The lack of evidence from poorer parts of the world is worrying. Given the well-established links between poor nutrition and infectious disease on children’s cognitive development [100,101], the HPS framework should have much to offer in such contexts. Conversely, the tripling of obesity levels in just twenty years in low- and middle-income countries [102] demands cross-sectoral action, which the HPS framework might help address. Also, aggressive marketing of tobacco in the developing world has led to an increase in smoking, and any substantial increase in adolescent smoking in these contexts will have devastating consequences for future adult health [11:1636]. There are over three billion 0–24 year-olds alive today, almost 90% of whom live in low-and middle-income countries [103]. Investing in child and adolescent health in such contexts is crucial for improving population health and, consequently, national economic development.

Finally, our review highlights the lack of evidence regarding the educational impact of the HPS framework. Only four studies measured academic attainment or student attendance. This is disappointing for two reasons. First, it suggests researchers may have failed to grasp that improving educational outcomes is, in itself, a public health priority. Second, interventions are more likely to be successful and scaled up if educationalists are convinced it will contribute to the core mission of schools: to educate students. The WHO recently highlighted the lack of attention paid to the impact of child health on educational outcomes in high-income countries [12]. Future HPS evaluations should seek to address this gap.

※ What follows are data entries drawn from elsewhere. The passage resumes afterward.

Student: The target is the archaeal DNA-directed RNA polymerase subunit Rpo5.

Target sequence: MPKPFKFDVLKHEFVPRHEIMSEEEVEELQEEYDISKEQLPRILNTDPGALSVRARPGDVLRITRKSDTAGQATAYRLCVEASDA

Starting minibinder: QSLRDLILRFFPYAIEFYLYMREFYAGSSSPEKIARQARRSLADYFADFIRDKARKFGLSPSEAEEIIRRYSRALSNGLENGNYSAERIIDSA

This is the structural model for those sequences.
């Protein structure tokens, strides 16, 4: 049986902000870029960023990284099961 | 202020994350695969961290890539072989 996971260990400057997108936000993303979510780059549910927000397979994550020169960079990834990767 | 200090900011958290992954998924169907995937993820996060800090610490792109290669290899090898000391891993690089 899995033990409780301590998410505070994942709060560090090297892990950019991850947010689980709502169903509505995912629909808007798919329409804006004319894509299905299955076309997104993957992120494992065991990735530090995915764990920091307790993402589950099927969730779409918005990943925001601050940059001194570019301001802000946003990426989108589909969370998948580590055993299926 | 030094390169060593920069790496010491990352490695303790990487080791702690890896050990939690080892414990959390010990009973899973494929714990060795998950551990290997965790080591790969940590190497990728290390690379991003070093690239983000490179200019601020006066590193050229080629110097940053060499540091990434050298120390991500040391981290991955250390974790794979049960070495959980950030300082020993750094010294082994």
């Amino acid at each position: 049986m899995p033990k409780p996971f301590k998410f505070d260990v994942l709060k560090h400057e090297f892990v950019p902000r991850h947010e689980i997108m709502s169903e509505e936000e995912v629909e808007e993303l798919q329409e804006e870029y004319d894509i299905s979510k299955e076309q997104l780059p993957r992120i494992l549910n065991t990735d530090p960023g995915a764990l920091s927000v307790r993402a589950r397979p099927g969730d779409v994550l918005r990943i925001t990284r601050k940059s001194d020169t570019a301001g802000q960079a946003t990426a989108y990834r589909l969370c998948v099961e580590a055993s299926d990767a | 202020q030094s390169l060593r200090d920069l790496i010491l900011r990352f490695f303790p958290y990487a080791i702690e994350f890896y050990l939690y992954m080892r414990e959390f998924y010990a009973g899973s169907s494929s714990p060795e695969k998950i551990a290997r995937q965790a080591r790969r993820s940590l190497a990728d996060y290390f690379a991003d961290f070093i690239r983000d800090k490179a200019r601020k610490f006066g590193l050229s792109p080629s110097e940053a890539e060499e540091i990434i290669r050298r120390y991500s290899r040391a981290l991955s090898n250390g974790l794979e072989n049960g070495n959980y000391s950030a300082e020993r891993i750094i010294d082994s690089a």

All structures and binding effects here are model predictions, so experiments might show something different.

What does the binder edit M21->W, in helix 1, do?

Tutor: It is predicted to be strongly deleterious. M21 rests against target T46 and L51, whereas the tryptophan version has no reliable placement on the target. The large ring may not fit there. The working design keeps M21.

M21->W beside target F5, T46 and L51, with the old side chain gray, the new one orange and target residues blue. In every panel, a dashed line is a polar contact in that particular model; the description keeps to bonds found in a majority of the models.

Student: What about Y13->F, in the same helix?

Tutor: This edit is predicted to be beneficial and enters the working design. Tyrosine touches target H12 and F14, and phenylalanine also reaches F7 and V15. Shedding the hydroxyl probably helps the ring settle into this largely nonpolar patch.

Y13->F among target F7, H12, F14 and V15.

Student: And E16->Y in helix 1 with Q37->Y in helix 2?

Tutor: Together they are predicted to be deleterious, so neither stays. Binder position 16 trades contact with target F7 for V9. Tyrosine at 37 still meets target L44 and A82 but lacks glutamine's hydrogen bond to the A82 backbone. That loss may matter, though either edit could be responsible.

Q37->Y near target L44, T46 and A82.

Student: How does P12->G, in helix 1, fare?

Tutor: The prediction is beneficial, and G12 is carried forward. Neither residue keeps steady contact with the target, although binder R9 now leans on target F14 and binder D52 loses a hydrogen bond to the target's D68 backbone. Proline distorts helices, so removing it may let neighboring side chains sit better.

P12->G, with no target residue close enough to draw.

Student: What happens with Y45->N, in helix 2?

Child and adolescent health matter. Investment in these formative years can prevent suffering, reduce inequity, create healthy and productive adults and deliver social and economic dividends to nations. Schools are an obvious place to facilitate this investment given the inextricable links between health and education [104]. Ultimately the aim of these two disciplines is largely the same: to create healthy, well-educated individuals who can contribute successfully to society.

Despite the obvious connections, across the globe structural barriers prevent the realisation of this mutual agenda. Government departments responsible for health and education often operate in isolation from one another and this fundamental connection is lost. The WHO explicitly set out a new vision of health and education in its HPS framework, yet since its inception there appears to have been little advance in breaking down this siloed approach. Our review demonstrates the potential benefits of this approach for some health outcomes but not others. We have yet to see its benefit for education. This is a political issue. Governments must commit to fostering the meaningful cross departmental working that would allow this policy to achieve its potential.


This review has found the WHO HPS framework is effective at improving some aspects of student health and shows evidence of promise in improving others. The effects are small but potentially important at a population level.